**INSTRUCTIONS FOR THE TASK:** Search the data for the string "pose" and gather each line it is in.

**RECORDS PROVIDED:**

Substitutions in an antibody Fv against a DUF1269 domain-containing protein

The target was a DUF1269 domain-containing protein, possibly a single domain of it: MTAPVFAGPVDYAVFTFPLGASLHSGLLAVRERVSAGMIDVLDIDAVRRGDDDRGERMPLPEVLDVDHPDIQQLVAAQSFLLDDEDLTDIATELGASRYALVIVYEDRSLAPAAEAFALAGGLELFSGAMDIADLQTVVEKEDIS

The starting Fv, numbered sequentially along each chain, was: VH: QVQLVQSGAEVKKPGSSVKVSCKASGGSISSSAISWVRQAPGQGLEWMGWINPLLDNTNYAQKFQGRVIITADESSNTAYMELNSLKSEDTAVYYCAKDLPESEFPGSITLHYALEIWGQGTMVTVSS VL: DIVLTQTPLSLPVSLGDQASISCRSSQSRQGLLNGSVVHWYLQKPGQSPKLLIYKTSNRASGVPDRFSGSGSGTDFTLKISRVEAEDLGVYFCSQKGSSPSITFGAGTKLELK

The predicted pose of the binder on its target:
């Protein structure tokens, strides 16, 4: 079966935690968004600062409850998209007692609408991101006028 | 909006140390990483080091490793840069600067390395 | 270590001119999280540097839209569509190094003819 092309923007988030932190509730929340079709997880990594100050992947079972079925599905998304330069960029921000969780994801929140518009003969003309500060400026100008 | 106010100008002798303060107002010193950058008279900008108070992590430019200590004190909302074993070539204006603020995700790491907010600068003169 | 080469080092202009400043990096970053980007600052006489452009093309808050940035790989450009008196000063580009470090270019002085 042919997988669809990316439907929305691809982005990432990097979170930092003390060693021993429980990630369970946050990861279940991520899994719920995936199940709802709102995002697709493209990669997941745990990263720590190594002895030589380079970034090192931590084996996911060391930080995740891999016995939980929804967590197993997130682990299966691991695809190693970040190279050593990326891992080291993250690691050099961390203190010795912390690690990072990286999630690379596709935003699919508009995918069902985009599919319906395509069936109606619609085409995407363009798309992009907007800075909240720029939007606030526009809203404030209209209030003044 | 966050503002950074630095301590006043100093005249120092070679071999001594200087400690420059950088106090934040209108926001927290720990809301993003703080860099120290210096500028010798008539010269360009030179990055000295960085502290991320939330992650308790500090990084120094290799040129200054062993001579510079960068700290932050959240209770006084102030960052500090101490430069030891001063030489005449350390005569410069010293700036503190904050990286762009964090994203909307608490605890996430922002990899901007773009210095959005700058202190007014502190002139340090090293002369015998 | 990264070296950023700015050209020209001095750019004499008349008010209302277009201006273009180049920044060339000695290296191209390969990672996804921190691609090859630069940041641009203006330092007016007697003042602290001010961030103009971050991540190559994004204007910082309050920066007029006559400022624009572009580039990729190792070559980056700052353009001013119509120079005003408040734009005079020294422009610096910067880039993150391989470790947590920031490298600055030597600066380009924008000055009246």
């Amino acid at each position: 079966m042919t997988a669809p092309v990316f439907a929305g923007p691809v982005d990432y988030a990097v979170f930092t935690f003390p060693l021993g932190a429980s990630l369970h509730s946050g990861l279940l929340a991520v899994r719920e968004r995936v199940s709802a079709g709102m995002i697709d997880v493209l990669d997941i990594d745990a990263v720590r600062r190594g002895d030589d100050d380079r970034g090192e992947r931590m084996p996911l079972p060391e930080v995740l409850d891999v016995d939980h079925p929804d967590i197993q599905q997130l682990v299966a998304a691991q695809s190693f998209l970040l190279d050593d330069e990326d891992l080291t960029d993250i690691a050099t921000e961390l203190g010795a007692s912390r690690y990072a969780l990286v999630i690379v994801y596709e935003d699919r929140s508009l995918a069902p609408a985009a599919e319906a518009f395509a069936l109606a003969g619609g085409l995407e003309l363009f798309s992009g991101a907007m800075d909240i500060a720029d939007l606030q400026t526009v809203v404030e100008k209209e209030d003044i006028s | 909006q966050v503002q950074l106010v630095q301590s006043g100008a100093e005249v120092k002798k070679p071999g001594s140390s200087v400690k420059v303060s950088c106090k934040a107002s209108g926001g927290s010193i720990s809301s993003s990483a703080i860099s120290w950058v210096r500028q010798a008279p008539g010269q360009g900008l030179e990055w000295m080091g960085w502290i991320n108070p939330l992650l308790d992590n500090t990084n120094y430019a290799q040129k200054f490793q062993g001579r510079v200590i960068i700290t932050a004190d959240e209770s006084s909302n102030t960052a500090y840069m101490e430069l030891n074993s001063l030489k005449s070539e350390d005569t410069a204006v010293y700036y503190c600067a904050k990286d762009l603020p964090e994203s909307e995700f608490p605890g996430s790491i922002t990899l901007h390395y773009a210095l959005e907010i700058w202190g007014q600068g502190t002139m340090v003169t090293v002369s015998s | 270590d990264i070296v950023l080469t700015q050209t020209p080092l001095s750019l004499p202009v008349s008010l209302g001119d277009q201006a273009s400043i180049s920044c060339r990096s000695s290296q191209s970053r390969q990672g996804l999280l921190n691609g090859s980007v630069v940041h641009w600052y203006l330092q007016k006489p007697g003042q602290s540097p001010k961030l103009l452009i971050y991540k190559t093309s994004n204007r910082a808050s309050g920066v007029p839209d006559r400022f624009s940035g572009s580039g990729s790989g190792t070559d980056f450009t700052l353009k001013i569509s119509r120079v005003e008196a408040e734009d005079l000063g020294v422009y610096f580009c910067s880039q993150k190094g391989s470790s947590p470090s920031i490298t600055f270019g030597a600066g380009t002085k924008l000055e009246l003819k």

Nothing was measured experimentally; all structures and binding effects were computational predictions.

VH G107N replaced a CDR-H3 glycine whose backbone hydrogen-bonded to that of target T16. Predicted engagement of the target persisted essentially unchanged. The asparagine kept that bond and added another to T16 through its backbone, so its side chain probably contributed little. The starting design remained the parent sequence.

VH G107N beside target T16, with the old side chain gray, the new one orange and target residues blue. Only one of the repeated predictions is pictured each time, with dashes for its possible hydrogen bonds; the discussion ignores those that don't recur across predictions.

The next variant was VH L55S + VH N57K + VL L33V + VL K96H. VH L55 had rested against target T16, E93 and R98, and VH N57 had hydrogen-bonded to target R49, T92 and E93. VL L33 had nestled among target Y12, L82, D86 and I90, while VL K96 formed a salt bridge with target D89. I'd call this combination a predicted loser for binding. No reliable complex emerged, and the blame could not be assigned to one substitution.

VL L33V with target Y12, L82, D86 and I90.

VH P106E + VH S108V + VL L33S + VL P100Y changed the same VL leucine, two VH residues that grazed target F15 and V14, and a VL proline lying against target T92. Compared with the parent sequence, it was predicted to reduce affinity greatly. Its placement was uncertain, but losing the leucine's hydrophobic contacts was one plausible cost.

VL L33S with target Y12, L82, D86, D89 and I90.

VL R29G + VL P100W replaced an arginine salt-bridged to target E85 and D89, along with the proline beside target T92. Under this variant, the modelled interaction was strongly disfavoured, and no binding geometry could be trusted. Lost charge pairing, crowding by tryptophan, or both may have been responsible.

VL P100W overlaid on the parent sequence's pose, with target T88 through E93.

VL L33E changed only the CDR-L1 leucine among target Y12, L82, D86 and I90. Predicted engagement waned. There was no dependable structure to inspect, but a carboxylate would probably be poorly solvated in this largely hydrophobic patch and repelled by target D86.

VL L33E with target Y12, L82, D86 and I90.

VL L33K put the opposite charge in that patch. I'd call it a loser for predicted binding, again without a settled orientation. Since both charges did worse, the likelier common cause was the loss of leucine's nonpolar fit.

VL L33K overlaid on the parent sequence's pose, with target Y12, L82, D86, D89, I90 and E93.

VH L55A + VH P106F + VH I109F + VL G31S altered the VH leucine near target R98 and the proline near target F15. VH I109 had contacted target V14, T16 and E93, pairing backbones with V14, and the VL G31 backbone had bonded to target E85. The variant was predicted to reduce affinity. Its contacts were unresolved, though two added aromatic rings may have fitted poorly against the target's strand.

**REPLY TO THE TASK:**
The predicted pose of the binder on its target:
VL P100W overlaid on the parent sequence's pose, with target T88 through E93.
VL L33K overlaid on the parent sequence's pose, with target Y12, L82, D86, D89, I90 and E93.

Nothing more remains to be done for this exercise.